Oxford physicist David Deutsch defines a “good explanation” as one that is difficult to (arbitrarily) vary.5 A good explanation is a model that fits the data/evidence tightly and elegantly without resorting to caveats or extra layers of explanations. For example, Copernicus’s heliocentric model of the solar system (sun at the center; Earth revolving around the sun) was a better explanation than the Ptolemaic geocentric model (Earth at the center). Ptolemy's geocentric model was favored by the Church at the time because it put humans at the center of God's creation, not off to the side on one of many planets. But as anomalies were discovered in the planetary orbits, to make the geocentric model keep working required the addition of loops upon loops (epicycles) in those orbits. As Galileo ultimately showed with convincing evidence, Copernicus’s heliocentric model fit the data more elegantly, without all those arbitrary extra layers of explanation.

Skepticism

The above example, along with many others in the history of science, demonstrates that accepting a good explanation often involves abandoning cherished beliefs and discarding assumptions in which we are emotionally invested.
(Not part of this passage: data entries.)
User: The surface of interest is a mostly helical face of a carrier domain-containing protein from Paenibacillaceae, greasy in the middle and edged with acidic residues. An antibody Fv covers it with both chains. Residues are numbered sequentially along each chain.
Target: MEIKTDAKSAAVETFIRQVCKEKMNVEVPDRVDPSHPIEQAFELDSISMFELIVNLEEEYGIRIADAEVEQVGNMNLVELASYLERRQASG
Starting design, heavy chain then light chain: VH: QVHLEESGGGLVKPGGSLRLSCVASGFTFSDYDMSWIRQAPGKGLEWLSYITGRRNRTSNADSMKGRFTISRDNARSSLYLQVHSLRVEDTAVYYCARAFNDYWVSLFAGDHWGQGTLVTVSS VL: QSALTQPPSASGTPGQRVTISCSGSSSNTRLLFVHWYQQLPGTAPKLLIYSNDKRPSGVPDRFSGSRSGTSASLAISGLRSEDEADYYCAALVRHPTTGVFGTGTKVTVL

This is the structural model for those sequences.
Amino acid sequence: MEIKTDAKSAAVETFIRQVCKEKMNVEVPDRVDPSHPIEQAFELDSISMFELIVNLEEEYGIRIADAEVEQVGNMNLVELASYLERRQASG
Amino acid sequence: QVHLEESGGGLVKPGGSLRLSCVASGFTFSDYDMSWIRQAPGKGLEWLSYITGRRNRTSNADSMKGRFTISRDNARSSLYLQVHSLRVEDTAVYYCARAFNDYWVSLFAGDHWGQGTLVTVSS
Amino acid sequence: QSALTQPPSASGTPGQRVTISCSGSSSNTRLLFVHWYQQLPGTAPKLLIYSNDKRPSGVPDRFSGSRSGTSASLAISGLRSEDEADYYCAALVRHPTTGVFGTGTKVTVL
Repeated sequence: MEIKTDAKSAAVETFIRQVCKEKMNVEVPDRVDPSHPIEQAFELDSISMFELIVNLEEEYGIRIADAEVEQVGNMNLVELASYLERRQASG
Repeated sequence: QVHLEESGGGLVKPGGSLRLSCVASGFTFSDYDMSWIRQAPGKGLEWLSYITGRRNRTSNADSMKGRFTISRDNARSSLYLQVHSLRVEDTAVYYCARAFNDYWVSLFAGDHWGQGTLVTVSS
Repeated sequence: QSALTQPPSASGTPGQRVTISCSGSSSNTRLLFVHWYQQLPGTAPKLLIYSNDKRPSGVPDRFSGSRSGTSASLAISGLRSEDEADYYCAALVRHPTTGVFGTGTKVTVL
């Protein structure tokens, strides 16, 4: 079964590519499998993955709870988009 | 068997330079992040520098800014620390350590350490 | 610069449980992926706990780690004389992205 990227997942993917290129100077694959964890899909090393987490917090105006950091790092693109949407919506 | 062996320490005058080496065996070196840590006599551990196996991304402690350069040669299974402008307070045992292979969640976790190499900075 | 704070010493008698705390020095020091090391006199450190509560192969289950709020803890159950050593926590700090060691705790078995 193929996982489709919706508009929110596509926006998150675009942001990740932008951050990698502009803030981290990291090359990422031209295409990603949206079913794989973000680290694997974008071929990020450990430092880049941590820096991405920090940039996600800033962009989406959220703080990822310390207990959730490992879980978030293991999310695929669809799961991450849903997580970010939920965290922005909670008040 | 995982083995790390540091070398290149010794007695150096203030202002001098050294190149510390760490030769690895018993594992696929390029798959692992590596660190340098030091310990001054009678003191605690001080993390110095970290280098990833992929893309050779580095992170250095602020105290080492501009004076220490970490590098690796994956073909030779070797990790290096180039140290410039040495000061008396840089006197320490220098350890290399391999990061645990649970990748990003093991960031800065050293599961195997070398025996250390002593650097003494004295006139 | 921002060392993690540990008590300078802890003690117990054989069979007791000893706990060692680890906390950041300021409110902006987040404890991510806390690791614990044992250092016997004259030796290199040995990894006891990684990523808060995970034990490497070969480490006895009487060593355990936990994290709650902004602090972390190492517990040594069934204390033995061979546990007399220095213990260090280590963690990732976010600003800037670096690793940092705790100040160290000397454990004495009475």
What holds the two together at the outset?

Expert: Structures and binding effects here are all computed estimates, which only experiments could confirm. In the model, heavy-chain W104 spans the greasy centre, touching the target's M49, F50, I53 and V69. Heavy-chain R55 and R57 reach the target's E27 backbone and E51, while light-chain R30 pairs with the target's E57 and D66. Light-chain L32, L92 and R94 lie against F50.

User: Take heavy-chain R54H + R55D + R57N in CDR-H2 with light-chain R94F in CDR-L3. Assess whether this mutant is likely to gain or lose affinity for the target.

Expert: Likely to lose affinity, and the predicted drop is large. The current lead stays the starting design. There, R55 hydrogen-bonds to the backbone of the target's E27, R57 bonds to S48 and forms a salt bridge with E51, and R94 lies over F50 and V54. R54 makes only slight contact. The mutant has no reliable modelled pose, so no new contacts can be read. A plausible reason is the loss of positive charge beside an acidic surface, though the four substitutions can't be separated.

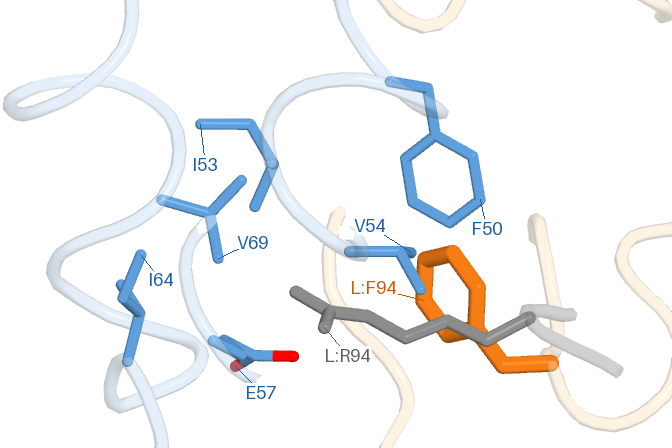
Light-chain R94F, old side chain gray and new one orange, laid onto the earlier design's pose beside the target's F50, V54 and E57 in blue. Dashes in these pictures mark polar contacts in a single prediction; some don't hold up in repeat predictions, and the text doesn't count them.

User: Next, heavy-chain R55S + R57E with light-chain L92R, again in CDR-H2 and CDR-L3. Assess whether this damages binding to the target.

So, be skeptical, especially of your own beliefs, and particularly those beliefs that are incapable of being falsified by evidence. Note that we're talking here about the rigorous, disciplined skepticism of the scientific method, backed up by careful statistical analysis and all the self-correcting checks and balances of that methodology—not the pseudo-skepticism of conspiracy theorists.

And be prepared to sometimes mistrust your subjective experience and intuitions when the evidence points to a different conclusion. Don’t believe everything you think.

References

1. Parts of this article are taken from: Ralph Lewis, Finding Purpose in a Godless World: Why We Care Even If The Universe Doesn’t (Amherst, NY: Prometheus Books, 2018).

2. Benjamin Sadock, et al., eds., Kaplan & Sadock’s Comprehensive Textbook of Psychiatry. 9th ed. (Philadelphia: Lippincott Williams & Wilkins, 2009), p. 1080.

3. Patient details have been altered to protect anonymity.

4. Richard Dawkins, The God Delusion (Boston: Houghton Mifflin, 2006).

5. David Deutsch, The Beginning of Infinity: Explanations That Transform the World (New York: Viking, 2011), pp. 24–25.